Tiene razón sobrada el sacerdote Alberto Athié Gallo cuando sostiene que la tarea de investigar corresponde a la Procuraduría General de la República, y que si en la Iglesia hay alguna acción ilegal, se proceda conforme a la ley. En términos generales, esto es exactamente lo que hay que hacer.

Esa investigación, por lo demás, tendría que hacerse más allá de los registros contables de ingresos, aunque no estaría nada mal conocer esos registros, porque es inconcebible que se tome nota y razón de unos donativos que tendrían que ser por cantidades muy considerables y cuyo origen se sabe ilícito. Pero hay otros procedimientos investigativos que podrían ser eficaces en el caso. La relación entre las autoridades y la Iglesia puede ser confidencial, pero esa confidencialidad no debe extremarse hasta el punto de que se convierta en solapa de comportamientos punibles.

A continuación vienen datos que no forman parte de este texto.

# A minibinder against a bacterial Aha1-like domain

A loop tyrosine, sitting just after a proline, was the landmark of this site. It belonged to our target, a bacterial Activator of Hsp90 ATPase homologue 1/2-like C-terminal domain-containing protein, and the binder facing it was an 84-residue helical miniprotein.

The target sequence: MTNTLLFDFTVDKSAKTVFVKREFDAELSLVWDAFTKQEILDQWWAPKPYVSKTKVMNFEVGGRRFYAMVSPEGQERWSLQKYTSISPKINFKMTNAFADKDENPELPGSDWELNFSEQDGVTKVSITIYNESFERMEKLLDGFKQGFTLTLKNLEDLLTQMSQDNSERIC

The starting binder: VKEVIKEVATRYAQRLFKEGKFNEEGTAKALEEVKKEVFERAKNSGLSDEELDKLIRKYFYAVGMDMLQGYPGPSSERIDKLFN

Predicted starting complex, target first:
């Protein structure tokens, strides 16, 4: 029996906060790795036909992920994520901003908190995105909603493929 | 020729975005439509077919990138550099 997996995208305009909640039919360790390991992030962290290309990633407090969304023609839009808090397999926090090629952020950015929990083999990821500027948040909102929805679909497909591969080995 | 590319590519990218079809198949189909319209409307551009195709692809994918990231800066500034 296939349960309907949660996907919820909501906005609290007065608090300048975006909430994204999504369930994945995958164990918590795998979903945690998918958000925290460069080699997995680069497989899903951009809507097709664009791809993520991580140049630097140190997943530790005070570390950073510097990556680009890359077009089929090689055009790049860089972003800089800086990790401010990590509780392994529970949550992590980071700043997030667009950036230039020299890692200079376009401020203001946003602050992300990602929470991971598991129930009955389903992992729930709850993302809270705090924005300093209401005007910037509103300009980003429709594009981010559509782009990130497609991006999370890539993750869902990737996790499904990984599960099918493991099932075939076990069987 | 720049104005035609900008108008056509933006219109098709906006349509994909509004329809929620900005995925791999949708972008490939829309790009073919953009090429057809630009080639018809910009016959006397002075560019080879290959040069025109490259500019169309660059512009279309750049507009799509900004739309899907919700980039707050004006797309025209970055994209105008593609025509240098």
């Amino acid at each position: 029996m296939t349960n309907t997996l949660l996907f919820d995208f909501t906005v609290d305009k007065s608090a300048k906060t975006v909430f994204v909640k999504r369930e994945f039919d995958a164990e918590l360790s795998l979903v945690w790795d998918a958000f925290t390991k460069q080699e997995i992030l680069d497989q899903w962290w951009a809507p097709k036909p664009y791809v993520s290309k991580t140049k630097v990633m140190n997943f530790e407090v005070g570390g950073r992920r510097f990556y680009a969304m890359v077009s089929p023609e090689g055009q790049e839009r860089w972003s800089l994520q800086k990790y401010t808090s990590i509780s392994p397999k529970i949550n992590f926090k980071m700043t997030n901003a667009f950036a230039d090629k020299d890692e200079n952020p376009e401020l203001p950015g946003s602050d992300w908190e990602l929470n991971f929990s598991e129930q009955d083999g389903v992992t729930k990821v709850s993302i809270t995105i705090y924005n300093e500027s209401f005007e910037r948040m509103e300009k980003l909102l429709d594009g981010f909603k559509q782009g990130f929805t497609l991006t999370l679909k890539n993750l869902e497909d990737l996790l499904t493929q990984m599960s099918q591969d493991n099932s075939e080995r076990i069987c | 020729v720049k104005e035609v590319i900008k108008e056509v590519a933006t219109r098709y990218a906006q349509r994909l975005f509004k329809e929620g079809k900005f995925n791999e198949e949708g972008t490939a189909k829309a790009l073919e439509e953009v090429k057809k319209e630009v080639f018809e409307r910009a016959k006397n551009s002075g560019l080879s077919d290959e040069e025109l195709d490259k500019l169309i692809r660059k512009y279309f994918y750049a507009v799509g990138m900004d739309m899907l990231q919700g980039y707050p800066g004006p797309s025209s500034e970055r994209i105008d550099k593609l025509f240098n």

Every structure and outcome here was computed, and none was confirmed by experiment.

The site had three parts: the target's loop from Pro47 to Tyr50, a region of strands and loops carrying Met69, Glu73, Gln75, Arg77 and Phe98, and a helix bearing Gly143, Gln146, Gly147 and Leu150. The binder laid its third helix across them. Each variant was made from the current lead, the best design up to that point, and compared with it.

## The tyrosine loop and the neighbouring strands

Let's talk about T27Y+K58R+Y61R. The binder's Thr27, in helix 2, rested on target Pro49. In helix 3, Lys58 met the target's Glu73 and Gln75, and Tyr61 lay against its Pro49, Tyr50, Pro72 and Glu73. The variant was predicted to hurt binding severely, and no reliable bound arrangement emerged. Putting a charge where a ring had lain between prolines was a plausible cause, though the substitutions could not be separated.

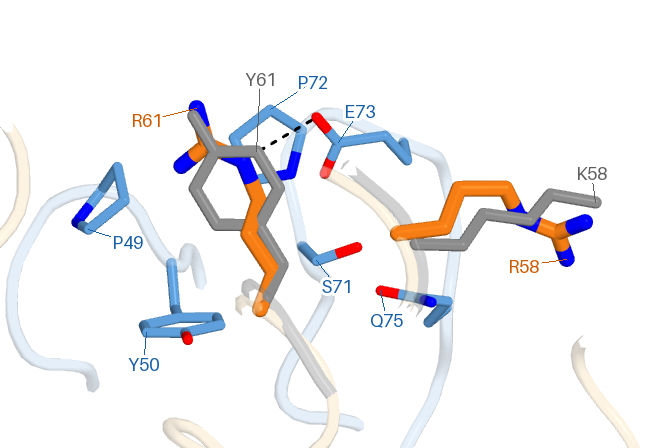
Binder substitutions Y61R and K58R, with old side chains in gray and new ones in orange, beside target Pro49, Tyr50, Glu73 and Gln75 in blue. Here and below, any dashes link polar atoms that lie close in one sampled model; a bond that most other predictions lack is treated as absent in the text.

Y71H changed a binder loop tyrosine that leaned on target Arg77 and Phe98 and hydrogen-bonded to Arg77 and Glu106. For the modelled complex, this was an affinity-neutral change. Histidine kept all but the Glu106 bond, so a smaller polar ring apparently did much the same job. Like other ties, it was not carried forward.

Es cierto que el narcotráfico se ha convertido en una cultura de la muerte y que es tenido oficialmente por una cuestión de seguridad nacional. Y mientras sea un delito, hay que perseguirlo y sancionarlo. Pero no hay que olvidar que hasta hace unos años se le cantaba a la amapola y que el cine y los corridos populares han hecho casi unos héroes de quienes se consagran al tráfico de estupefacientes. Todo esto sume a esa actividad en una cierta ambigüedad moral, de la que darían testimonio muchas personas humildes favorecidas por los capos. Y más cuando no es infrecuente que se descubran complicidades oficiales, cosa que está ocurriendo ahora mismo con algunos militares y políticos. En sí, el dinero ni huele ni pinta ni revela su origen. Pero hay que ser muy ingenuo para no sospechar siquiera del origen de un donativo cuando éste es por grandes sumas y se exige el anonimato del donante, excepto para quien recibe. En cualquier caso, sobre la producción, distribución y consumo de la droga, lo mejor, seguramente, sería su legalización, como sucede con el alcohol y el tabaco. A menos que haya ya tal narcodependencia financiera que sea imposible la legalización sin producir catástrofes económicas. En este caso, el espectacular combate a la droga, la legislación penal sobre la materia... y las acusaciones a la Iglesia, serían una pura hipocresía.